§ DATA SUPPLIED:
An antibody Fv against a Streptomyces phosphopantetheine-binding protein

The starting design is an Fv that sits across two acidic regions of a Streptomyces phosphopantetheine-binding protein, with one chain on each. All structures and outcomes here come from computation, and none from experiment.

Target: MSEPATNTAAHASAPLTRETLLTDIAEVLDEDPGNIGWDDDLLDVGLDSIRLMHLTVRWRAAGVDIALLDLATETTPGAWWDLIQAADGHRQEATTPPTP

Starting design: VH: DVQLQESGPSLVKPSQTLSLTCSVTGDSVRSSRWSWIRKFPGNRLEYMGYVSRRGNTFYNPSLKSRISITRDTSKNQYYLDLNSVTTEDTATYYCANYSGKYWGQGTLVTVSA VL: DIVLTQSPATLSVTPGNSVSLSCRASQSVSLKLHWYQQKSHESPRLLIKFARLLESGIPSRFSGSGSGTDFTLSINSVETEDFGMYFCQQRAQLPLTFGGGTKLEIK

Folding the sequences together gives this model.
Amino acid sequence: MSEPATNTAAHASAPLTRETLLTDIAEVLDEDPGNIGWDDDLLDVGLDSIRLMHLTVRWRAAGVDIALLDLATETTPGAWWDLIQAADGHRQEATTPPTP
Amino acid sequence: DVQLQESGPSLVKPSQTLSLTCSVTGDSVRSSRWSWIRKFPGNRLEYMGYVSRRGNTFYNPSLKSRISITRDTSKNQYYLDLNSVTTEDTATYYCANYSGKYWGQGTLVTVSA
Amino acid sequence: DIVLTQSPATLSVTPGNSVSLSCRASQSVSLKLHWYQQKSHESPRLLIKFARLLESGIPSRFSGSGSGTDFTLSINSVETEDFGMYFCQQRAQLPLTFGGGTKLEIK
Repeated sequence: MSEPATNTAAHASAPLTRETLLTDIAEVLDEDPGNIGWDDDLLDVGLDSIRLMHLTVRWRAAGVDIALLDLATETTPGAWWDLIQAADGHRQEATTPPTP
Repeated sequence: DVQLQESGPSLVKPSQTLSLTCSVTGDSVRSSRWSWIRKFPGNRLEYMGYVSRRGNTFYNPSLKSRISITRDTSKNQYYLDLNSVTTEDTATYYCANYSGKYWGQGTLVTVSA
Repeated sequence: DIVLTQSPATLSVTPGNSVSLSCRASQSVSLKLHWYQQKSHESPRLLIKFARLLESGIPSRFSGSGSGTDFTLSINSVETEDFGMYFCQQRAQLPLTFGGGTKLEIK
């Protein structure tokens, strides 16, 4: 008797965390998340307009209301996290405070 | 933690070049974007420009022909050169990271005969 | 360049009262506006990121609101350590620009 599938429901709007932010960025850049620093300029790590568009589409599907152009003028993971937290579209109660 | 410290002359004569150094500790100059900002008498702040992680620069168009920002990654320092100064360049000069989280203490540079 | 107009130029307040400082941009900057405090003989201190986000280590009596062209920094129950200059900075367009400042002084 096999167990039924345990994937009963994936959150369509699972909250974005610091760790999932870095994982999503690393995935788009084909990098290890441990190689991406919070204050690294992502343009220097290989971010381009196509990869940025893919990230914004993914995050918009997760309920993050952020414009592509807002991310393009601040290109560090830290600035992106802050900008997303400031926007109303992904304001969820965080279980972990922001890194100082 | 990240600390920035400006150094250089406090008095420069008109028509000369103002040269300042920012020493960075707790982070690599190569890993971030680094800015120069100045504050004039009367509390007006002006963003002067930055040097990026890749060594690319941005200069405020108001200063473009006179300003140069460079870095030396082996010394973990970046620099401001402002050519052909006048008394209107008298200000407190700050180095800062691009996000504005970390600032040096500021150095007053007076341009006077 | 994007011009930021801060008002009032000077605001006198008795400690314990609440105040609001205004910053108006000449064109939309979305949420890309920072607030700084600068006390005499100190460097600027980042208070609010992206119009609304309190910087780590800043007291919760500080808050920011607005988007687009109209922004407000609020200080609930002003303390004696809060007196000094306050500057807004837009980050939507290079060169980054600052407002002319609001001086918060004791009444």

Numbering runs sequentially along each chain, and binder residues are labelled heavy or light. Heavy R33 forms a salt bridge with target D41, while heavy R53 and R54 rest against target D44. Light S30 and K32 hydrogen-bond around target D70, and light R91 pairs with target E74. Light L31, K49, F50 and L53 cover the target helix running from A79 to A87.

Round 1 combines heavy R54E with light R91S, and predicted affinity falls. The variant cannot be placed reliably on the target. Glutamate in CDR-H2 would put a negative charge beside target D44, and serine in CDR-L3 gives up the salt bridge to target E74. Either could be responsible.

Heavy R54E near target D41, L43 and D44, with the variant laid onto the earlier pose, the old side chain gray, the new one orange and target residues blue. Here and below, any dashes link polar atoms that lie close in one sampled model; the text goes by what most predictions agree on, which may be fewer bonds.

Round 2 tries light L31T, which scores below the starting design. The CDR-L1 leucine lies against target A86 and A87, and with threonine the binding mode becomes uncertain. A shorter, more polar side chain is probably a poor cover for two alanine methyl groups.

§ WHAT IS EXPECTED: Filter on the word "MSEPATNTAAHASAPLTRETLLTDIAEVLDEDPGNIGWDDDLLDVGLDSIRLMHLTVRWRAAGVDIALLDLATETTPGAWWDLIQAADGHRQEATTPPTP": copy each matching line from the entries above.

§ EXERCISE OUTPUT:
Target: MSEPATNTAAHASAPLTRETLLTDIAEVLDEDPGNIGWDDDLLDVGLDSIRLMHLTVRWRAAGVDIALLDLATETTPGAWWDLIQAADGHRQEATTPPTP
Amino acid sequence: MSEPATNTAAHASAPLTRETLLTDIAEVLDEDPGNIGWDDDLLDVGLDSIRLMHLTVRWRAAGVDIALLDLATETTPGAWWDLIQAADGHRQEATTPPTP
Repeated sequence: MSEPATNTAAHASAPLTRETLLTDIAEVLDEDPGNIGWDDDLLDVGLDSIRLMHLTVRWRAAGVDIALLDLATETTPGAWWDLIQAADGHRQEATTPPTP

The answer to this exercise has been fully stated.